The very concept of rights is complex, differs from time to time and place to place, have often been ignored when convenient, may be honoured in the breach and often remain problematic and controversial. In general, they represent a slow advance from clans which were often quite democratic, ancient codified legal codes, extension of privilege under the Magna Carta, development of legal systems using case law instead of civil codes in some countries, gradual extension of the vote to more people, increasing awareness of injustices, development of print and media, more widespread education, changing roles of religion, and many other complex factors.

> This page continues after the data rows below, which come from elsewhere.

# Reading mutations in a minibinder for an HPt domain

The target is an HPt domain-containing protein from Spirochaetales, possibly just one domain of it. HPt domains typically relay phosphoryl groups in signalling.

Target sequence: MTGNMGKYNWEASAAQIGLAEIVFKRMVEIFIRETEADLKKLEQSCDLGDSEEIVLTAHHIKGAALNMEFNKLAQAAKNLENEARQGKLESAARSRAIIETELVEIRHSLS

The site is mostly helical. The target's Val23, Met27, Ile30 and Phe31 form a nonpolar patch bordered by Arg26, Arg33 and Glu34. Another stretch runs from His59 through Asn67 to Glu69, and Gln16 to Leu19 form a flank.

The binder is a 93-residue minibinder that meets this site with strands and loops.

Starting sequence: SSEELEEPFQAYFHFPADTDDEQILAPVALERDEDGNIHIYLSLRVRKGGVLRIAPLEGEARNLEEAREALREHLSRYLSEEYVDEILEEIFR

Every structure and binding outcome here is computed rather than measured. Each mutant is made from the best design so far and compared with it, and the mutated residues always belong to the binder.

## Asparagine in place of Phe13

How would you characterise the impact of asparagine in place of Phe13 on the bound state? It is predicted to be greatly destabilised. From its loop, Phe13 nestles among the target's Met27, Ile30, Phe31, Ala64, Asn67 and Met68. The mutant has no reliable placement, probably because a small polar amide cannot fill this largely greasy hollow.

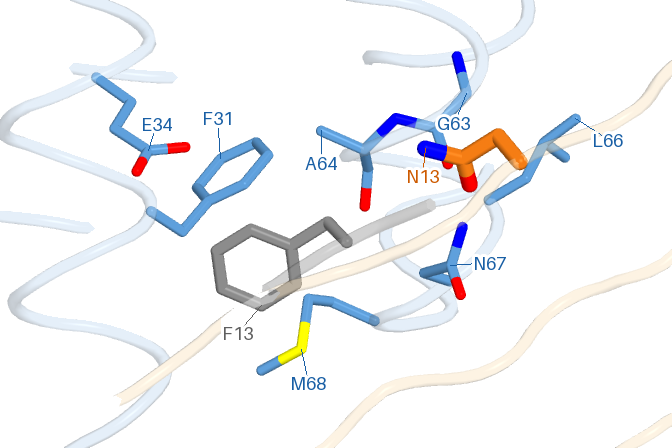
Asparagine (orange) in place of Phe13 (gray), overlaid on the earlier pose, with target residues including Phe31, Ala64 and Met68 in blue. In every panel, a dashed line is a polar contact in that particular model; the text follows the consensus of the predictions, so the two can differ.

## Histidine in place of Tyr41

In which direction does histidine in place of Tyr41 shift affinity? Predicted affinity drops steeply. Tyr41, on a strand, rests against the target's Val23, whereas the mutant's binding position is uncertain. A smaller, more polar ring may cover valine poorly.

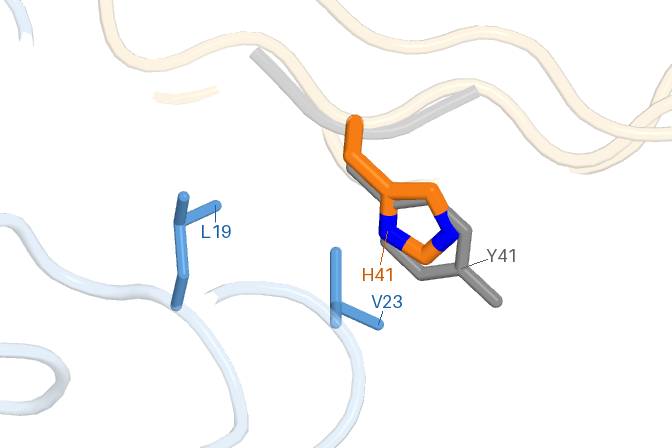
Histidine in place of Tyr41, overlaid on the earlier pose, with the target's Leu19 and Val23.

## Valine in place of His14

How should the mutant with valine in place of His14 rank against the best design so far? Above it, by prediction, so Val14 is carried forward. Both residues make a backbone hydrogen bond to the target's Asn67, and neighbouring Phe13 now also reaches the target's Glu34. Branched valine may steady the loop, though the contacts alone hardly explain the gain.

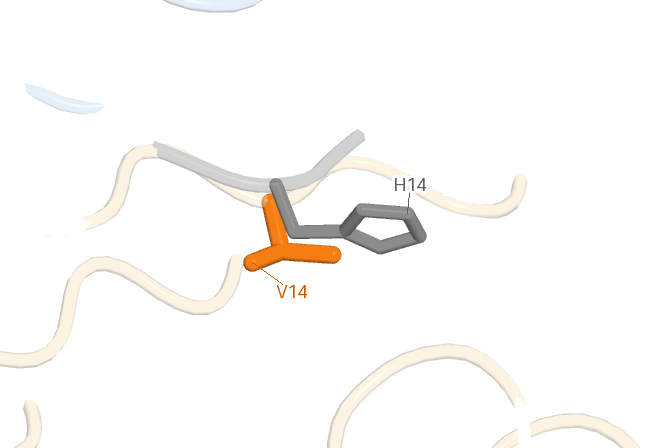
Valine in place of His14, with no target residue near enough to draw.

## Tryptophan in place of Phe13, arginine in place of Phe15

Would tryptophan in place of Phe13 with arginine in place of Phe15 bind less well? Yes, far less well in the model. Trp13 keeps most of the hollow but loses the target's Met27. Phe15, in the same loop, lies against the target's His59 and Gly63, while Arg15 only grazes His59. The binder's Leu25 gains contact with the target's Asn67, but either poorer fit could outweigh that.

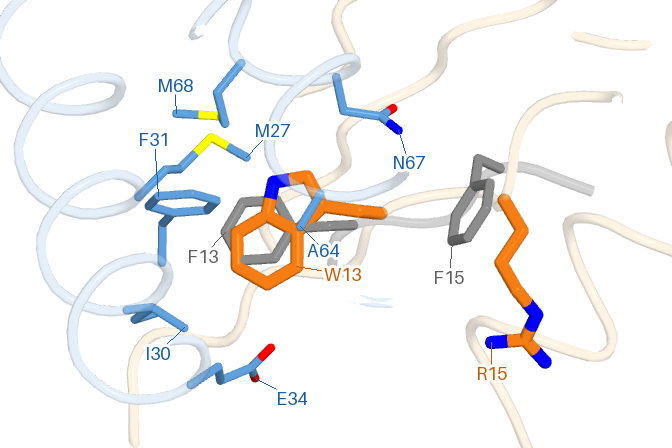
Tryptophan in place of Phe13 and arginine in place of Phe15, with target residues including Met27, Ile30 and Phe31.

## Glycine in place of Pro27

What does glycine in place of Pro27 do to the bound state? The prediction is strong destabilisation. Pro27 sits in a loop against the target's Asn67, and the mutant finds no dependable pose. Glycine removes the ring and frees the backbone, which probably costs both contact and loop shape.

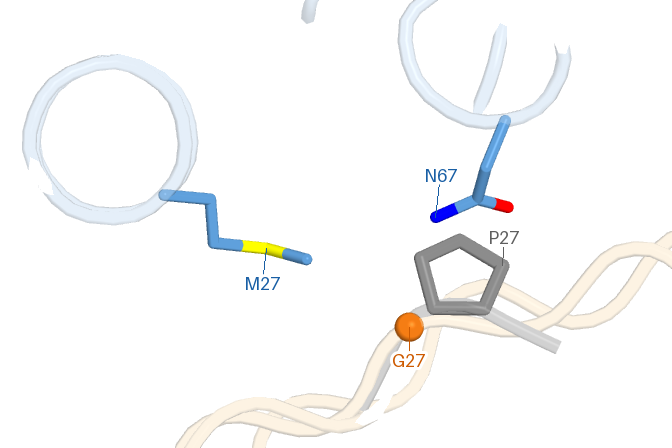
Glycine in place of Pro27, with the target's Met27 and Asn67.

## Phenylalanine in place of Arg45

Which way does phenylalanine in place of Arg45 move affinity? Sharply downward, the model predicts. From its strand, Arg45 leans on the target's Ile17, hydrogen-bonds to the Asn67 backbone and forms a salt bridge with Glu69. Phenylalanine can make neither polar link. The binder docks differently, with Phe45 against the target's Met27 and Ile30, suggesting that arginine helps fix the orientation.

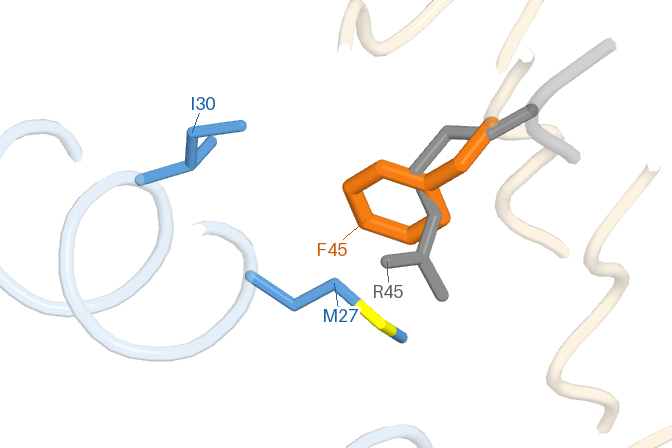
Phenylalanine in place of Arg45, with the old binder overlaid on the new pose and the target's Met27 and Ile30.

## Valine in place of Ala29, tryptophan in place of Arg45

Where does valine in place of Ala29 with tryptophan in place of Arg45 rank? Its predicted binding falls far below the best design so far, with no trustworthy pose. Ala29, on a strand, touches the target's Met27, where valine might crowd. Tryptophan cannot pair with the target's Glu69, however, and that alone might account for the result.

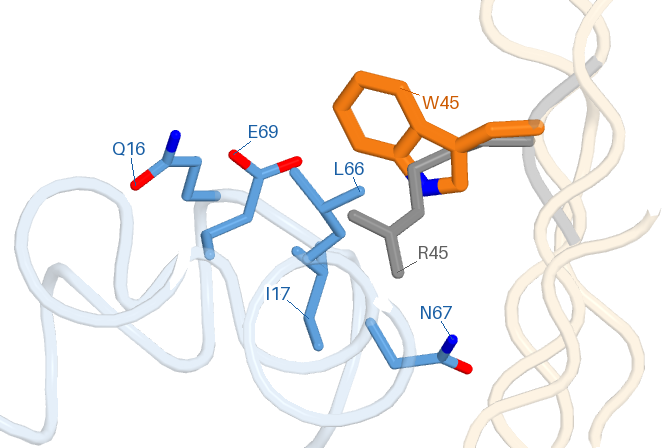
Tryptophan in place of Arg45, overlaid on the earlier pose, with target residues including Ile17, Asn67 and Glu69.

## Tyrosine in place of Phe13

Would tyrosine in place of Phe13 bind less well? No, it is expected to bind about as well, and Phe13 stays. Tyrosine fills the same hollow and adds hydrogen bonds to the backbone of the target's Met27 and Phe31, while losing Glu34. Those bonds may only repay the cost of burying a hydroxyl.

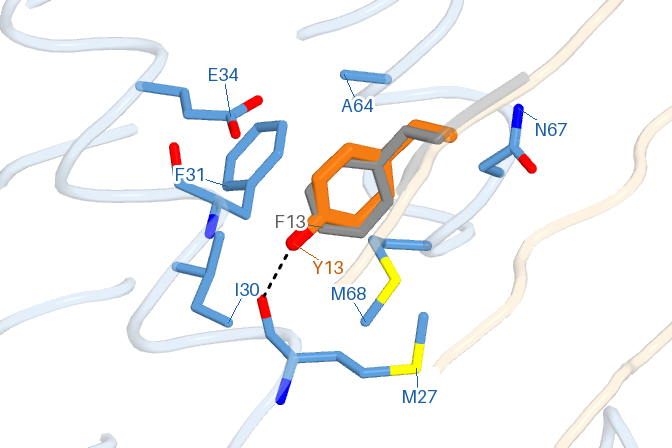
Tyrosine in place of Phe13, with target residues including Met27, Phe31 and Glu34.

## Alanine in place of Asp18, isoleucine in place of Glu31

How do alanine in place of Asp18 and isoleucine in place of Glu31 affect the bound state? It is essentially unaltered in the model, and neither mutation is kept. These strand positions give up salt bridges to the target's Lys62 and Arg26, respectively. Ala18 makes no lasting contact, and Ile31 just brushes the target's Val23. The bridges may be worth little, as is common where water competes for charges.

But the definition is the definition in spite of all this. I think people have a right to work, to privacy, to personal dignity, to healthcare and many other positive rights (including more commonly articulated freedoms of assembly, speech, press, thought, movement, self determination, equal treatment in some domains, religion, etc.) and negative rights (freedom from hunger, violence, discrimination, etc.) and think the European Union has in recent times often led the way with regard to these newer rights. Constitutional case law in Canada is imperfect but in general represents considerable progress.
Historical rights like gun laws seem counterproductive, but are written into the very history of the United States. Hopefully these can be updated given present consequences. The will to do this has often been lacking, as you know, just as the weakening of gun control legislation in Canada to placate lawful users will reduce the efficacy and impact in terms of safety. The United States legal systems are complicated by philosophies like originalism where people try to guess how previous generations might view current problems. Since this cannot easily be done, and problems centuries from now can not be easily foreseen, I am not at all a fan of this school of judicial thought.